In this way, to differentiate an expression e with respect to a symbol x, we could do both e.diff(x) and diff_expr(e, x). It only needs to be noted that for functions that is intended to be used as a method as well, the argument to be used as self needs to be put in the first slot. Of course methods can be kept in the class only as normal if it is desirable.

Non-destructive update

Frequently we need values of user-defined class that is different from an existing value by relatively small amount. With mutable class, frequently this is achieved by mutating the instance. However, here the instances are no longer mutable. So methods to update instances non-destructively are provided. Note that these methods will return new instances with the field updated and leave the original value intact, in the same way as the Haskell records works.

Basically two methods are provided for this purpose, _update and _replace. Both of them takes keyword arguments with the keys being the name of the field to be updated and values being the new value.

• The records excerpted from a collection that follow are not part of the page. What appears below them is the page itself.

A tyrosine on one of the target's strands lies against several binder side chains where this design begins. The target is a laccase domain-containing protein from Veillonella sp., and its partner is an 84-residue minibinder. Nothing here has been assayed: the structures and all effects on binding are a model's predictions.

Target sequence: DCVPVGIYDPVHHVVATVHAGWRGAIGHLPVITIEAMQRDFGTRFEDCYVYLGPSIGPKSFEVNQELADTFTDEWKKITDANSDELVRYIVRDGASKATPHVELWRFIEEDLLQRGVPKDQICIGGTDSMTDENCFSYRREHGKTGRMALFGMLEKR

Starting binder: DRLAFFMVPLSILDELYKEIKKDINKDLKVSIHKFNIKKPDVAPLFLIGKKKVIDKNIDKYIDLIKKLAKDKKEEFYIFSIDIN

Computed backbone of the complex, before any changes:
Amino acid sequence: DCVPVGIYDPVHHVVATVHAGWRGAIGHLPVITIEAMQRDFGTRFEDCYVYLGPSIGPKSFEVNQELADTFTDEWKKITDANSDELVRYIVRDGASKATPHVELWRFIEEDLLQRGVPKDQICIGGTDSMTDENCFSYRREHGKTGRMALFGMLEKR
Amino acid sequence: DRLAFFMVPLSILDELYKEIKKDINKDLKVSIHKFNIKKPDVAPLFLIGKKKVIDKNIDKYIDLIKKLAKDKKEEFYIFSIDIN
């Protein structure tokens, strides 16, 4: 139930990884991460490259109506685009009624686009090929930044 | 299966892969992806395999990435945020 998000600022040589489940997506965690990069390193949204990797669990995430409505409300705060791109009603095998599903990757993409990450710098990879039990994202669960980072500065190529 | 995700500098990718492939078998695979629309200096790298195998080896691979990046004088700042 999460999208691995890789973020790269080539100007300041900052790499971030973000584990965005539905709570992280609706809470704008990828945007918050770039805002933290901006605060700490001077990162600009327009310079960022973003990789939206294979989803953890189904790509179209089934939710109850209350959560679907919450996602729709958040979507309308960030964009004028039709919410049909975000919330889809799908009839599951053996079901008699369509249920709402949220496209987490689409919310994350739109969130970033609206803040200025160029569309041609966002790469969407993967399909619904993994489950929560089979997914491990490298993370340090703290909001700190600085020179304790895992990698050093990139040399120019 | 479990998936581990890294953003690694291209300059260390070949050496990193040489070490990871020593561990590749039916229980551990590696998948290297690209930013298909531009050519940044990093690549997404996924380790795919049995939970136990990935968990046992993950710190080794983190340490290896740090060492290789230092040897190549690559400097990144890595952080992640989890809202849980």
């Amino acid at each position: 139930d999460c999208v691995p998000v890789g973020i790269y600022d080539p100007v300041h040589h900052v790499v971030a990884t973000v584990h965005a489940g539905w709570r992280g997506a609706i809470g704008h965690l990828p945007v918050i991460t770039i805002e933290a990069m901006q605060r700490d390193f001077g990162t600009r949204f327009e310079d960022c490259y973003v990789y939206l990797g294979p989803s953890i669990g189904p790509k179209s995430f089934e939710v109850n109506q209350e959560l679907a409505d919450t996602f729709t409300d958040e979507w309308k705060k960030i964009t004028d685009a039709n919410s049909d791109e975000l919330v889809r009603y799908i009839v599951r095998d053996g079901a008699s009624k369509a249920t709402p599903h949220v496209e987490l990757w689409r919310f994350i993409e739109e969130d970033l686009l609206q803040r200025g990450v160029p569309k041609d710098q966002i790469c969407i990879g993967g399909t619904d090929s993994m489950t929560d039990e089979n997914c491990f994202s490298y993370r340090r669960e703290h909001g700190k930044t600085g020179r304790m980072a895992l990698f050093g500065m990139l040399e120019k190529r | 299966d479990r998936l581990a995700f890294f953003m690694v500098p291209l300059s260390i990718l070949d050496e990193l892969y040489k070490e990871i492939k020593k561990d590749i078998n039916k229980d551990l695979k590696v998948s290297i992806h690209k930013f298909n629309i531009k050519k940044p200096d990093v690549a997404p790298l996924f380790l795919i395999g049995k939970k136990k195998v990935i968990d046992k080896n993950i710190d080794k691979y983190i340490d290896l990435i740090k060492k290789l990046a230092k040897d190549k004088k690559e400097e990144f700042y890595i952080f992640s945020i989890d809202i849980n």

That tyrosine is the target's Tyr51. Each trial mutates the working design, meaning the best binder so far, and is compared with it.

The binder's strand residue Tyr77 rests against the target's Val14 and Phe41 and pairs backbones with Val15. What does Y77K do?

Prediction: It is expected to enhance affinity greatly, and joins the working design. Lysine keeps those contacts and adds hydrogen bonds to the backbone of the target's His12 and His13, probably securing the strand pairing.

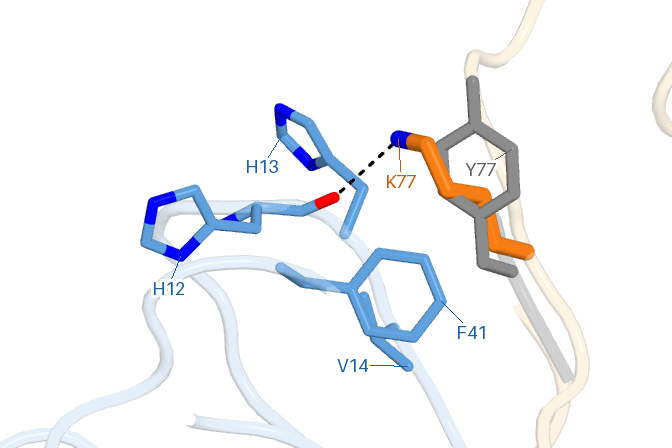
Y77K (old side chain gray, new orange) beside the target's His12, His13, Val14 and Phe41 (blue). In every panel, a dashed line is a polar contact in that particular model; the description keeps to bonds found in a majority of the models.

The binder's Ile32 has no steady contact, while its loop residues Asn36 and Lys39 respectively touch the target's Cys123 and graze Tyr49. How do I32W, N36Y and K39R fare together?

But for the _update method, only defining fields are able to be updated, and more importantly, a new instance will be created by using the updated defining fields through the initializer. At the same time, the _replace method will just perform a plain replacement of a particular field without going through the initializer again, and it works for both defining and data fields.

Both of these two methods are named with an initial underscore, this is not only an attempt to be consistent with the named tuple in the standard library, but an encourage to use them only in methods as well. Then then wrapping methods could carry the actual semantics of the update operation.

Inheritance

Programmable tuple classes can inherit from other programmable tuple classes. And this inheritance has been made to be as similar to the plain mutable classes as possible. Instances of subclass are instances of the corresponding superclass and has access to all the methods of the superclass. There is just one notable difference, in the initializer, the built-in super function is not working as before. To call the initializer of superclass, we can either use self.super().__init__ instead, or we can name the superclass explicitly, like SuperClass.__init__(self, args).

Miscellaneous

Instances of an programmable tuples with all the defining fields hashable are hashable. The default hashing function is the default hashing of the tuple formed by the class identity and the defining fields.

Instances are all picklable.

As the named tuple, classes of this metaclass will carry an _asdict method to convert the instance to dictionary. The method comes with two keyword arguments, full can be used to make the dictionary contain the data fields as well, and ordered can be used to return an ordered dictionary instead. Both of the two default to false.